Since January, DD has started going out with some local young people in our village, which I was pleased about as I thought she was probably quite lonely. On March 15th, DD announces she is no longer gay, she has a boyfriend. I am shocked but pleased for her. Since then, I have not coped well. DD has not spent a single night on her own since March 15th. She mostly sleeps at her BF’s house, but she pushed me into letting him stay at ours last Thursday night, even though I had not met him and I felt reluctant. I noticed that his FB profile says he is in a relationship with another girl, and there is a picture of her wrapped around him. I asked DD about this and she said he has left it because his ex-GF is struggling to come to terms with the break up. DD says she and BF have been seeing each other for 5 weeks, but still the profile is there.
In addition, DD has said she does not want to leave BF to go to University and will either have a gap year (doing voluntary work!) or go to the local University which is considerably less prestigious than the Uni’s she has been looking at. I have told DD that I am disappointed, as I suspect if she has a gap year she won’t actually go to Uni, and I think she is making a mistake.
When BF left in the morning having stayed at our house last Thursday, I introduced myself, shook his hand and he then said “I am in a hurry”.
Yesterday, DD announced he was coming to stay again last night. I then said that I felt 2 nights per week was enough at our house, and that I thought spending every night with him was too much at this stage of the relationship, and DD said it was perfectly normal and everyone does it.

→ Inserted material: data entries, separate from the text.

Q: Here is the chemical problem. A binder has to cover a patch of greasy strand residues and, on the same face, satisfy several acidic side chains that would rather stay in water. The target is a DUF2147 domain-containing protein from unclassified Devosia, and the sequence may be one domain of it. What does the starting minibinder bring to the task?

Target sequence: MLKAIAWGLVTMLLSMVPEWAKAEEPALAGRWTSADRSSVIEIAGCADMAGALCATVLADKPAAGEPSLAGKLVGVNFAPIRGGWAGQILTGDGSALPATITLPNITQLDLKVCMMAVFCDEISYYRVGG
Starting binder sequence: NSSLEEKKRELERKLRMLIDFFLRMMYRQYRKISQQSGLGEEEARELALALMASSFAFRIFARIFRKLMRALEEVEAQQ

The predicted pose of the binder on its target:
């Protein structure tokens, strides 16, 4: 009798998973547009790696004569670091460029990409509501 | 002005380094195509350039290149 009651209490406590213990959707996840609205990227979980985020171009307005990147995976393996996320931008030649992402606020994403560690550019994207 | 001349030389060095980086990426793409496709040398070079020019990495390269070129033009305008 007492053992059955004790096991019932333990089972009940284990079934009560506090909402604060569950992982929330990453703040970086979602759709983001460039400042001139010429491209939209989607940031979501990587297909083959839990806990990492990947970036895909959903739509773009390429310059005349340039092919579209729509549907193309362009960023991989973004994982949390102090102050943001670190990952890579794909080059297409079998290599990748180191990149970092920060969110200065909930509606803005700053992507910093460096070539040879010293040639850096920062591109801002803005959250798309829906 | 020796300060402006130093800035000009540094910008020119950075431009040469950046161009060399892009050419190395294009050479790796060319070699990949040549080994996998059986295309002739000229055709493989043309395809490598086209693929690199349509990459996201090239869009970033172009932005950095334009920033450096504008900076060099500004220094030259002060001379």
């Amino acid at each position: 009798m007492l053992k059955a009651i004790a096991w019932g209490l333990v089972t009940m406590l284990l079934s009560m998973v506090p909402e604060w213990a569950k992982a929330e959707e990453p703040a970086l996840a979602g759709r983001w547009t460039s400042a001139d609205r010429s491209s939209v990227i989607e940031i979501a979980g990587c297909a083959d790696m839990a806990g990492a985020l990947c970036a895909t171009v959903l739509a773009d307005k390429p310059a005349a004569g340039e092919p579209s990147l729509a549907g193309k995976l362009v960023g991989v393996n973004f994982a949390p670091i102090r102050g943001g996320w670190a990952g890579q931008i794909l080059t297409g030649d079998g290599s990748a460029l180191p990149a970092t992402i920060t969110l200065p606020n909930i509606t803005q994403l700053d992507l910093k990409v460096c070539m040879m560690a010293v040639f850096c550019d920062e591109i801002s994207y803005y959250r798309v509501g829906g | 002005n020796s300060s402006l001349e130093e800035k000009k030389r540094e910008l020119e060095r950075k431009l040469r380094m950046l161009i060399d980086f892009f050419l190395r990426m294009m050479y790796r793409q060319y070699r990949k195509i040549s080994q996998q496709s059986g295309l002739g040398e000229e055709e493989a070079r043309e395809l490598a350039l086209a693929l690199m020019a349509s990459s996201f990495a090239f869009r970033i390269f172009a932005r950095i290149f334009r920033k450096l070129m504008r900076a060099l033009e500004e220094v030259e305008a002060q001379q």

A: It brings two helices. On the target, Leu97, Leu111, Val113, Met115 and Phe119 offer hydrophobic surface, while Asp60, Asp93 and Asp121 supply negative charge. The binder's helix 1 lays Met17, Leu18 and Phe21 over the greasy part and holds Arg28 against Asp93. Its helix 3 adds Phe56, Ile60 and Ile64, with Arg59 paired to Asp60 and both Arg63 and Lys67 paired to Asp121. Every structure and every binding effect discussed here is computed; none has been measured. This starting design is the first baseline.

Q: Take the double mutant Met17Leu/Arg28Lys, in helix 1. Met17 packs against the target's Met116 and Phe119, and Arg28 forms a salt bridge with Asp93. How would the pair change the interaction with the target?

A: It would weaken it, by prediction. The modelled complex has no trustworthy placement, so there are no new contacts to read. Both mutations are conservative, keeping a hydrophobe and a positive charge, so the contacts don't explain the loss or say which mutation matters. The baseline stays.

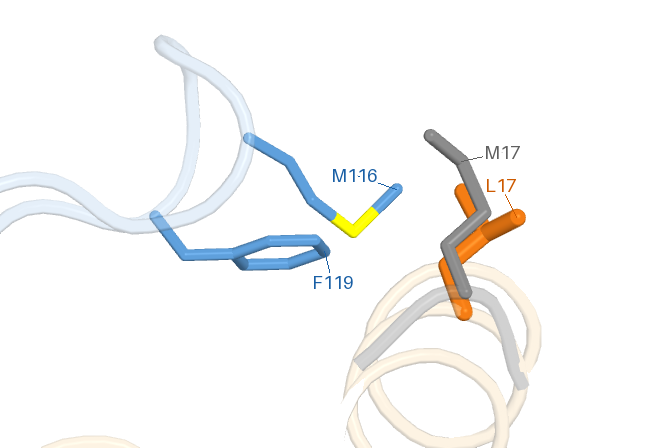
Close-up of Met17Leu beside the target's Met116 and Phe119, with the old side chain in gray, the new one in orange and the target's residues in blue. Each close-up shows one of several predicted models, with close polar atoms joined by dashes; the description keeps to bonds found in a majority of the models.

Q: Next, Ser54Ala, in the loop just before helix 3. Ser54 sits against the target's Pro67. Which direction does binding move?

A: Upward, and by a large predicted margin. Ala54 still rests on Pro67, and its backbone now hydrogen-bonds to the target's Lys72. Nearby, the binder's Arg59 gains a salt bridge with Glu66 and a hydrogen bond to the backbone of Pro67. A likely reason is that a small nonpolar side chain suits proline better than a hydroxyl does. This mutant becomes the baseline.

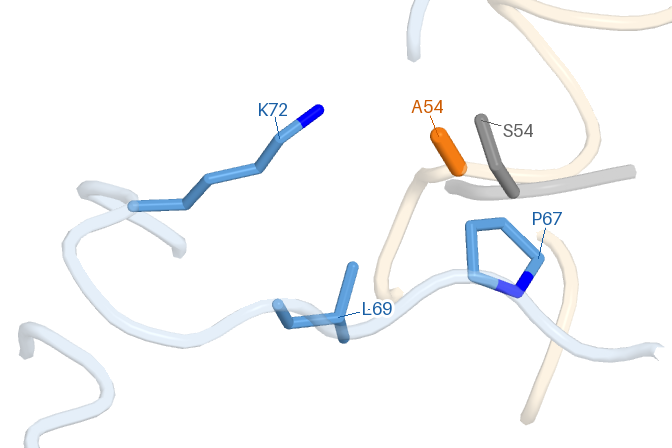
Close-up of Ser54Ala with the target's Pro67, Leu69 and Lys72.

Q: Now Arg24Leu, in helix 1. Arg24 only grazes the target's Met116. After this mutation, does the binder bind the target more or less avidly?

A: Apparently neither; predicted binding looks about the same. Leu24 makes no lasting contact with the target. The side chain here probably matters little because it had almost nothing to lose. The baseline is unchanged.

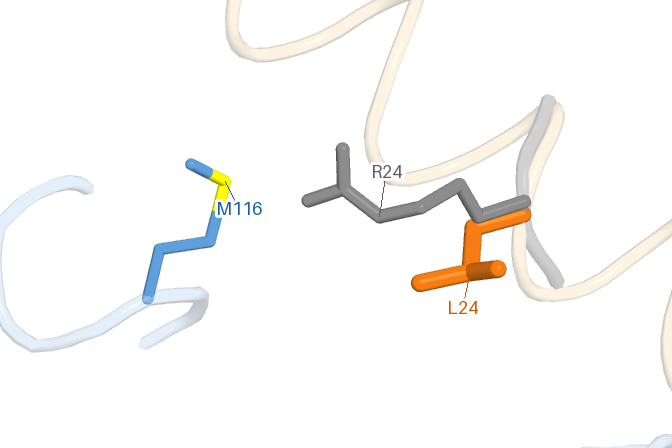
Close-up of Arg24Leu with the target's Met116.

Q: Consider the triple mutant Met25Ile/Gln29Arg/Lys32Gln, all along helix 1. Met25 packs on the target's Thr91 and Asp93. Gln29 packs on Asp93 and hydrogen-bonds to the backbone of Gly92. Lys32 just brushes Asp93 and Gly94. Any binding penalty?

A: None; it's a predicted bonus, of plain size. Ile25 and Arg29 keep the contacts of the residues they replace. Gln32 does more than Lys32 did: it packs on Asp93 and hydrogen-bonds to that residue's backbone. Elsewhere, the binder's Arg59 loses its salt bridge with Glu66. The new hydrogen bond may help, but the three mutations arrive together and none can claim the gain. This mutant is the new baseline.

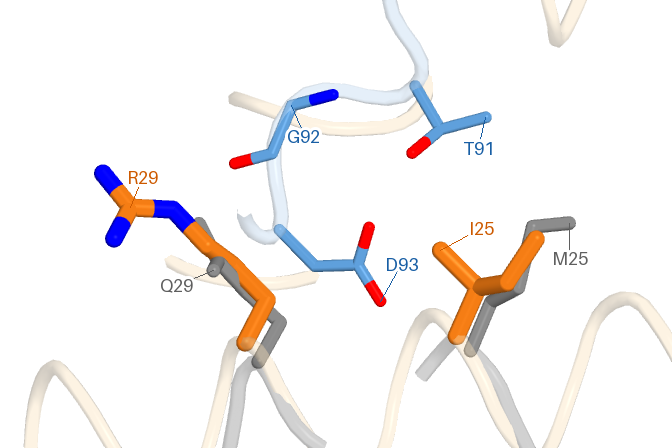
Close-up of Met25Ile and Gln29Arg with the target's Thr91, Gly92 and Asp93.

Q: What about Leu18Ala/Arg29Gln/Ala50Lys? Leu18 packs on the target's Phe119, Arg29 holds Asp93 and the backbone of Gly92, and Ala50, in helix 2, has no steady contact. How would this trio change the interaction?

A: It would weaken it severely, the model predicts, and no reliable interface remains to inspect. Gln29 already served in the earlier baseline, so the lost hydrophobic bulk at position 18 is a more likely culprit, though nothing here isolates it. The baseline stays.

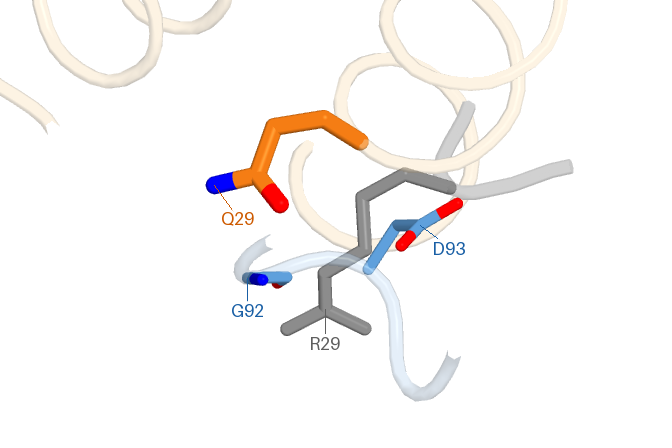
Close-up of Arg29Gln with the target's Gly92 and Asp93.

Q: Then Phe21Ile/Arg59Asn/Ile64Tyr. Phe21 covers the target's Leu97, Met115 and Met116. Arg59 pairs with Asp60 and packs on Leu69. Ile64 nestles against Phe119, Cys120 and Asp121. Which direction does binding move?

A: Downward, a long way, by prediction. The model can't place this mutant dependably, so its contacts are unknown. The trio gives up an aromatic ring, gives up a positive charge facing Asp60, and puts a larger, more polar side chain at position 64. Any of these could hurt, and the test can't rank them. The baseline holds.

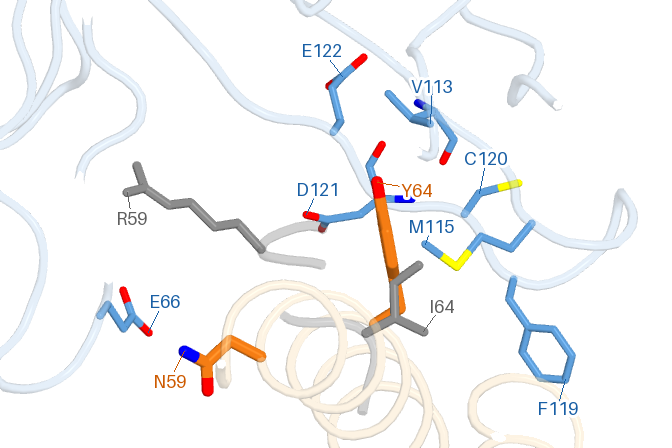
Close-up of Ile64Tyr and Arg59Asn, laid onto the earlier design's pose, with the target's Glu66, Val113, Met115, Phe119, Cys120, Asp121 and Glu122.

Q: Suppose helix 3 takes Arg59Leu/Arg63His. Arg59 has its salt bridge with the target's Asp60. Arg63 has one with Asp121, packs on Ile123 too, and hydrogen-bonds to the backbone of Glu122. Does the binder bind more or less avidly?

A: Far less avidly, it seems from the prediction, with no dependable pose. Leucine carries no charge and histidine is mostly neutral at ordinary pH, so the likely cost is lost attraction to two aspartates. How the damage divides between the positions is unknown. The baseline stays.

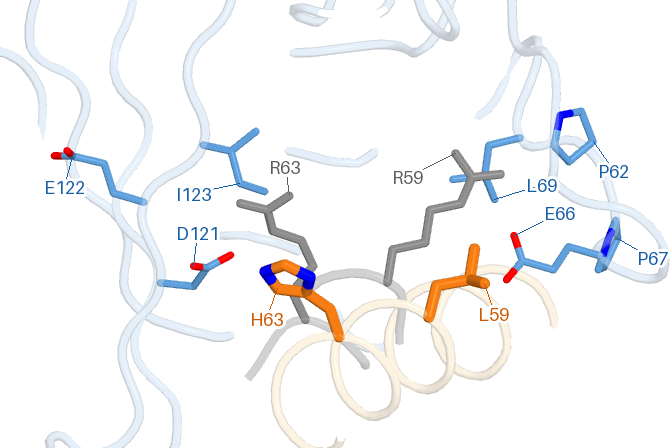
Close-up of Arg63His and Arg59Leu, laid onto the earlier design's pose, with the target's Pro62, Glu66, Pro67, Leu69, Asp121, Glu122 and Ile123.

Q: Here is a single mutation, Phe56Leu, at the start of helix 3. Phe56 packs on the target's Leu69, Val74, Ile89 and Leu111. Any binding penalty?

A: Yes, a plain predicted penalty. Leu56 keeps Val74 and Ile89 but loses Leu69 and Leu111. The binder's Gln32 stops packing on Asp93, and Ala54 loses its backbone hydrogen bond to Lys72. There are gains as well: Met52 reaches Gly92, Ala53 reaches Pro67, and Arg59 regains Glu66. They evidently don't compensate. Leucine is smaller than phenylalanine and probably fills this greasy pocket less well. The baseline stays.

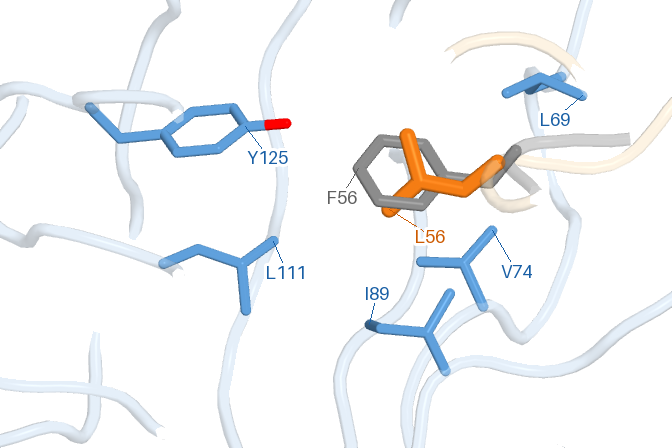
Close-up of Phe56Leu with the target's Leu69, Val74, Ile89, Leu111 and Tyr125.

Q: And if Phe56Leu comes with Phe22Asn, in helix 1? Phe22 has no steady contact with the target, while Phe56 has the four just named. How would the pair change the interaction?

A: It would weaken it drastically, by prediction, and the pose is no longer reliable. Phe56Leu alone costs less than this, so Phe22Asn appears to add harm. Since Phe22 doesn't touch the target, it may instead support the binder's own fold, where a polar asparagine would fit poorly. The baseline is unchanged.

Due to a number of other awful things happening this week, I had a kind of breakdown, and went to my bedroom and cried the whole day. DD came to my room and said “are you OK?”, I said that I felt angry and upset and that I would prefer to stay quietly in my room rather than say things I might regret. She could still have BF round but I would not be around. DD then said “it feels as though you hate me” and I replied that I just felt overwhelmed, I’m worried she is making mistakes with her life but it is her life to do that with. DD then said “I’ll move out, then shall I?” I said “well you have BF now, why don’t you go and move in with him and his family?”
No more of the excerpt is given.